Safe discharge at the end of the test is vital. Because during a direct-current test, the tested equipment can store energy, especially in capacitive structures such as cables. After the voltage is removed, the equipment must be safely grounded and discharged. If this step is neglected, a serious risk may occur for personnel safety. Therefore, DC hipot testing is not only a measurement but also a disciplined occupational safety process.

DC hipot test results should be interpreted carefully when evaluated alone. Passing the test successfully does not mean the equipment will operate without problems forever. Similarly, failure or high leakage current does not always indicate the same fault type by itself. Results should be evaluated together with the equipment's history, age, field conditions and, if necessary, other diagnostic tests. In this way, healthier maintenance and operation decisions can be made.

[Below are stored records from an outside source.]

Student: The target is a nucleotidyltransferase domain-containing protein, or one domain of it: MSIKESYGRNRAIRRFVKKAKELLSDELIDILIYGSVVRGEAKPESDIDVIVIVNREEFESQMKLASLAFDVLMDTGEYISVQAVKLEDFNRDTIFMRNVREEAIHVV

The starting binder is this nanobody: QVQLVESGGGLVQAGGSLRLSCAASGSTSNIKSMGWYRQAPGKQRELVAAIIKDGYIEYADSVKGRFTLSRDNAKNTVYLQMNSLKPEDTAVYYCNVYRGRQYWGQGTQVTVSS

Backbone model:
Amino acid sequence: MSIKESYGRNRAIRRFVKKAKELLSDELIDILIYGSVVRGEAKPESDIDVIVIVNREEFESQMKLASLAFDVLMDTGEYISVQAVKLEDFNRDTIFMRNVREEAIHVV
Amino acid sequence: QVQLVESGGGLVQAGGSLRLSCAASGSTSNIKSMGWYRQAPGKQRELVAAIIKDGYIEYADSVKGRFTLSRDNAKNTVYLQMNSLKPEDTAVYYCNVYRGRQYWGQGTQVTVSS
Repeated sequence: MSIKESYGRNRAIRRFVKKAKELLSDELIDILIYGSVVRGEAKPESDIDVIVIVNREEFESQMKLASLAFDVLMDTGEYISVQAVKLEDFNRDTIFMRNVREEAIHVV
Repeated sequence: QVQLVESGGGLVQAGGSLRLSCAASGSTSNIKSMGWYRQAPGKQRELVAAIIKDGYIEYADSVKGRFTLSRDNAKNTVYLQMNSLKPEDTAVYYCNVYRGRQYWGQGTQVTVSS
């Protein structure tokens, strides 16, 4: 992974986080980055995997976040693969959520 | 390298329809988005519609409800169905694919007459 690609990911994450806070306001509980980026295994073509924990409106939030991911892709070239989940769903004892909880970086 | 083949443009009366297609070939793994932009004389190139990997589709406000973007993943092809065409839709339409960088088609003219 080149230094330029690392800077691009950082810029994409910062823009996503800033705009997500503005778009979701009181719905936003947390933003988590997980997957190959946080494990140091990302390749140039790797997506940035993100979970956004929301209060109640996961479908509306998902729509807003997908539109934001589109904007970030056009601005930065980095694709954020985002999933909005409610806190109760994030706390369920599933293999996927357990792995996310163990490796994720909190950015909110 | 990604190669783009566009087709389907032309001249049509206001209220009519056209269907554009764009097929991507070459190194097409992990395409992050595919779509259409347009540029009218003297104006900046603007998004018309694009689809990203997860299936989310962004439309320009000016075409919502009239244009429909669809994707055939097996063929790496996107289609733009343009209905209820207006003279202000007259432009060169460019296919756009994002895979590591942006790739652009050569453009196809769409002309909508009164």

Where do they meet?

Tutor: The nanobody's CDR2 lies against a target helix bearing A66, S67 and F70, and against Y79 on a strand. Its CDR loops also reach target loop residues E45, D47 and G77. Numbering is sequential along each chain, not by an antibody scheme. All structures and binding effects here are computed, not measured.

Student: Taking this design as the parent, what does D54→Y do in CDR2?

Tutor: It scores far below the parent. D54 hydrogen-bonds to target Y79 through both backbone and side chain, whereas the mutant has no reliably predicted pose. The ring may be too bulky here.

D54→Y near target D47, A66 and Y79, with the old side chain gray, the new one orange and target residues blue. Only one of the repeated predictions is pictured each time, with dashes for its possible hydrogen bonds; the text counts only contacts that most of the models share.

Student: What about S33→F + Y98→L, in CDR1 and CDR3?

In summary, a DC hipot test is an important test method used to evaluate the withstand of an insulation system under high direct voltage. It can be applied for acceptance, commissioning or maintenance purposes on cables and some electrical equipment. Leakage current behavior, test duration, suitable voltage selection and correct discharge are the basic elements of this method. However, because it is not suitable for every equipment, the test decision must be made according to equipment type and technical requirement. When planned correctly, it provides valuable information; when applied incorrectly, it may impose unnecessary stress on the equipment. In the next step, the application steps required in DC hipot testing or the difference between DC hipot testing and VLF testing can be prepared with the same structure.